# Exercise objective
Every record below should be repeated word for word, with the pictures left out.

Raw data START

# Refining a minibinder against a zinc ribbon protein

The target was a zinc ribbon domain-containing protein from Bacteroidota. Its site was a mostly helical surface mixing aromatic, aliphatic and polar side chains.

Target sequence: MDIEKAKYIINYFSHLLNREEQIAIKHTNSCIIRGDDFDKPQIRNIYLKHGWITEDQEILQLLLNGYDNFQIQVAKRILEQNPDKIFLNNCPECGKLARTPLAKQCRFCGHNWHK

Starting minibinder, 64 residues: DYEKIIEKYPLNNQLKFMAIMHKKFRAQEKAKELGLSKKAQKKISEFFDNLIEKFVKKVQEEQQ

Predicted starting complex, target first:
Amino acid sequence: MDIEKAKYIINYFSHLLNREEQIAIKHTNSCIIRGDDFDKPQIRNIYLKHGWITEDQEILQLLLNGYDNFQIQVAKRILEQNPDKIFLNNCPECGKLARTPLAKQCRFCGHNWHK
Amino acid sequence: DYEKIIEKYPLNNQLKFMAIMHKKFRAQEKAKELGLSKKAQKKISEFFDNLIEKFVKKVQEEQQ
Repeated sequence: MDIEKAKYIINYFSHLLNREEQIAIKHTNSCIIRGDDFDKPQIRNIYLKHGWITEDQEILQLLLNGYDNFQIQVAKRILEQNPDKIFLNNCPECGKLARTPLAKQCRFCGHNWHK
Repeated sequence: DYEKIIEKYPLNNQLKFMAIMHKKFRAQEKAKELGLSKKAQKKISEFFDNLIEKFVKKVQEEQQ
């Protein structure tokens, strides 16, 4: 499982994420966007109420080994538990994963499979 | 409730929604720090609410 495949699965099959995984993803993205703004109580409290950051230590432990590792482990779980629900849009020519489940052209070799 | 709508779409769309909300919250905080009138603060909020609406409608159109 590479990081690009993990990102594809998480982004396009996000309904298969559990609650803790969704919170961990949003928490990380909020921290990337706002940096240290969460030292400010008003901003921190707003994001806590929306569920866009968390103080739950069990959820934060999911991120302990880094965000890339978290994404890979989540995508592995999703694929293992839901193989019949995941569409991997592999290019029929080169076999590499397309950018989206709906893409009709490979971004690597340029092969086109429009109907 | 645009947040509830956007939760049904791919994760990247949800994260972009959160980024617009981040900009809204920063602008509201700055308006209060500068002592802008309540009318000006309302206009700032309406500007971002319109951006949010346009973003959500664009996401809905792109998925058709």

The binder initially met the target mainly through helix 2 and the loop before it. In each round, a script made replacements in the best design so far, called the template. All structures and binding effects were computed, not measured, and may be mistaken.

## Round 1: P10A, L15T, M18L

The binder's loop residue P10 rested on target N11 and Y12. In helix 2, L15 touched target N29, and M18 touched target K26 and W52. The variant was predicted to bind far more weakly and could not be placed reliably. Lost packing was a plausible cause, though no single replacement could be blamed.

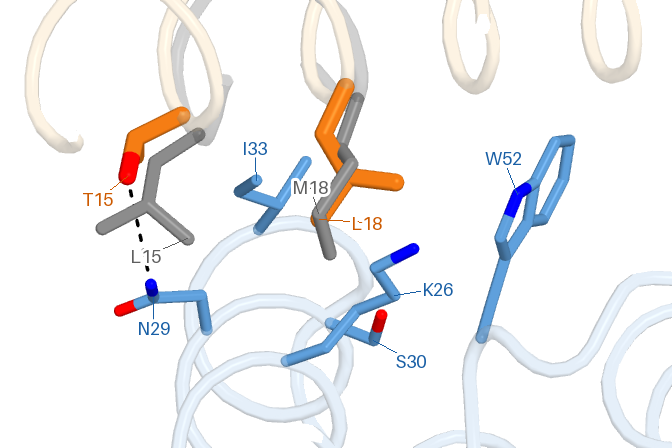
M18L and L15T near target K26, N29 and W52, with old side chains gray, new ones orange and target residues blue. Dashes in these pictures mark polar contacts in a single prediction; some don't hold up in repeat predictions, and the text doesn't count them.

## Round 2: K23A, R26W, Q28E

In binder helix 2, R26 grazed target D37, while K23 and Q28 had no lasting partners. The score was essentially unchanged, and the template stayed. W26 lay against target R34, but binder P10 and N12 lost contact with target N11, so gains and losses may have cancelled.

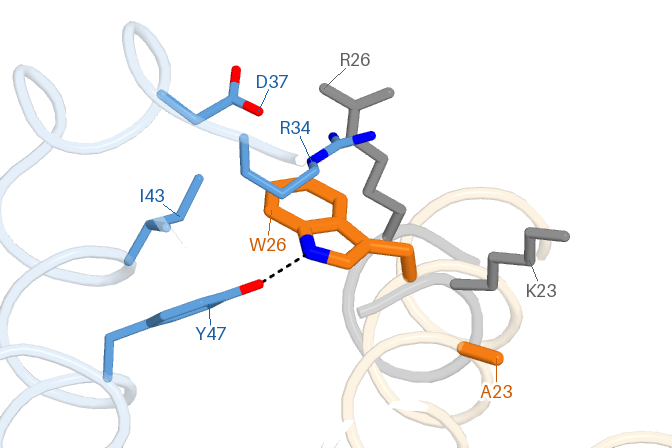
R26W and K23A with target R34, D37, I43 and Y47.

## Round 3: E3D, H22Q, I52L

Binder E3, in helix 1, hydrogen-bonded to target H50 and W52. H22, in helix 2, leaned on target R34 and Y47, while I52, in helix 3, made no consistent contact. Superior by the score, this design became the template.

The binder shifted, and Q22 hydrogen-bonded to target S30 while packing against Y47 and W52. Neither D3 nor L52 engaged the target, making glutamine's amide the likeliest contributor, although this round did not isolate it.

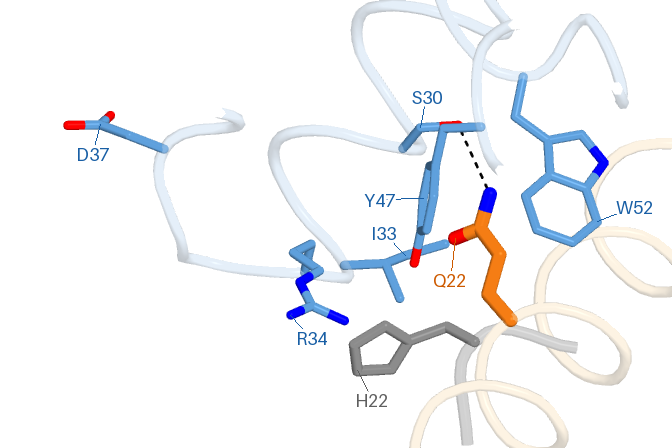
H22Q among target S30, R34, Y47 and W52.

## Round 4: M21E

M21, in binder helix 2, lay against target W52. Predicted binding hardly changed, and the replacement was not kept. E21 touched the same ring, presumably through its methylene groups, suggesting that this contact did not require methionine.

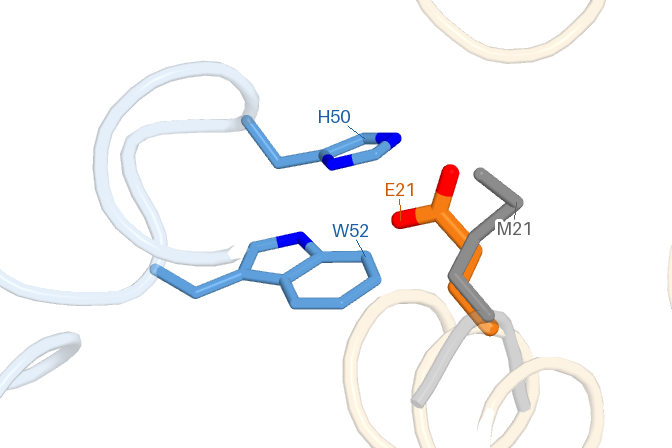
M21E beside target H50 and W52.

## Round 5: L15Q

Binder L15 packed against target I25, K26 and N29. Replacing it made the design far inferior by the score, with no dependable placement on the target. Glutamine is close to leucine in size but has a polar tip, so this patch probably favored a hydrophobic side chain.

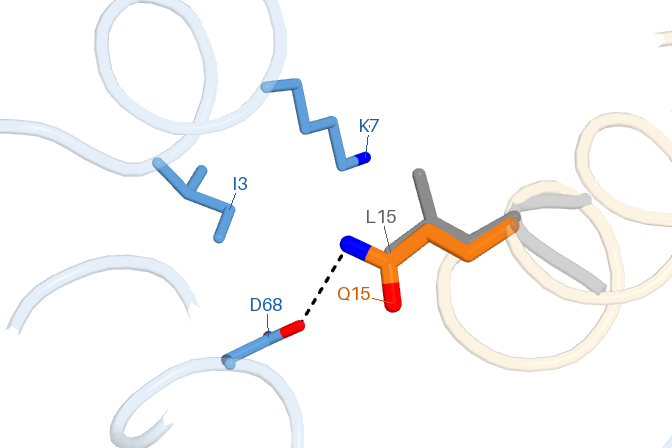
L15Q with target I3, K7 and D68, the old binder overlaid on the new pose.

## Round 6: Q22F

Raw data END

# Problem solution
# Refining a minibinder against a zinc ribbon protein

The target was a zinc ribbon domain-containing protein from Bacteroidota. Its site was a mostly helical surface mixing aromatic, aliphatic and polar side chains.

Target sequence: MDIEKAKYIINYFSHLLNREEQIAIKHTNSCIIRGDDFDKPQIRNIYLKHGWITEDQEILQLLLNGYDNFQIQVAKRILEQNPDKIFLNNCPECGKLARTPLAKQCRFCGHNWHK

Starting minibinder, 64 residues: DYEKIIEKYPLNNQLKFMAIMHKKFRAQEKAKELGLSKKAQKKISEFFDNLIEKFVKKVQEEQQ

Predicted starting complex, target first:
Amino acid sequence: MDIEKAKYIINYFSHLLNREEQIAIKHTNSCIIRGDDFDKPQIRNIYLKHGWITEDQEILQLLLNGYDNFQIQVAKRILEQNPDKIFLNNCPECGKLARTPLAKQCRFCGHNWHK
Amino acid sequence: DYEKIIEKYPLNNQLKFMAIMHKKFRAQEKAKELGLSKKAQKKISEFFDNLIEKFVKKVQEEQQ
Repeated sequence: MDIEKAKYIINYFSHLLNREEQIAIKHTNSCIIRGDDFDKPQIRNIYLKHGWITEDQEILQLLLNGYDNFQIQVAKRILEQNPDKIFLNNCPECGKLARTPLAKQCRFCGHNWHK
Repeated sequence: DYEKIIEKYPLNNQLKFMAIMHKKFRAQEKAKELGLSKKAQKKISEFFDNLIEKFVKKVQEEQQ
């Protein structure tokens, strides 16, 4: 499982994420966007109420080994538990994963499979 | 409730929604720090609410 495949699965099959995984993803993205703004109580409290950051230590432990590792482990779980629900849009020519489940052209070799 | 709508779409769309909300919250905080009138603060909020609406409608159109 590479990081690009993990990102594809998480982004396009996000309904298969559990609650803790969704919170961990949003928490990380909020921290990337706002940096240290969460030292400010008003901003921190707003994001806590929306569920866009968390103080739950069990959820934060999911991120302990880094965000890339978290994404890979989540995508592995999703694929293992839901193989019949995941569409991997592999290019029929080169076999590499397309950018989206709906893409009709490979971004690597340029092969086109429009109907 | 645009947040509830956007939760049904791919994760990247949800994260972009959160980024617009981040900009809204920063602008509201700055308006209060500068002592802008309540009318000006309302206009700032309406500007971002319109951006949010346009973003959500664009996401809905792109998925058709």

The binder initially met the target mainly through helix 2 and the loop before it. In each round, a script made replacements in the best design so far, called the template. All structures and binding effects were computed, not measured, and may be mistaken.

## Round 1: P10A, L15T, M18L

The binder's loop residue P10 rested on target N11 and Y12. In helix 2, L15 touched target N29, and M18 touched target K26 and W52. The variant was predicted to bind far more weakly and could not be placed reliably. Lost packing was a plausible cause, though no single replacement could be blamed.

M18L and L15T near target K26, N29 and W52, with old side chains gray, new ones orange and target residues blue. Dashes in these pictures mark polar contacts in a single prediction; some don't hold up in repeat predictions, and the text doesn't count them.

## Round 2: K23A, R26W, Q28E

In binder helix 2, R26 grazed target D37, while K23 and Q28 had no lasting partners. The score was essentially unchanged, and the template stayed. W26 lay against target R34, but binder P10 and N12 lost contact with target N11, so gains and losses may have cancelled.

R26W and K23A with target R34, D37, I43 and Y47.

## Round 3: E3D, H22Q, I52L

Binder E3, in helix 1, hydrogen-bonded to target H50 and W52. H22, in helix 2, leaned on target R34 and Y47, while I52, in helix 3, made no consistent contact. Superior by the score, this design became the template.

The binder shifted, and Q22 hydrogen-bonded to target S30 while packing against Y47 and W52. Neither D3 nor L52 engaged the target, making glutamine's amide the likeliest contributor, although this round did not isolate it.

H22Q among target S30, R34, Y47 and W52.

## Round 4: M21E

M21, in binder helix 2, lay against target W52. Predicted binding hardly changed, and the replacement was not kept. E21 touched the same ring, presumably through its methylene groups, suggesting that this contact did not require methionine.

M21E beside target H50 and W52.

## Round 5: L15Q

Binder L15 packed against target I25, K26 and N29. Replacing it made the design far inferior by the score, with no dependable placement on the target. Glutamine is close to leucine in size but has a polar tip, so this patch probably favored a hydrophobic side chain.

L15Q with target I3, K7 and D68, the old binder overlaid on the new pose.

## Round 6: Q22F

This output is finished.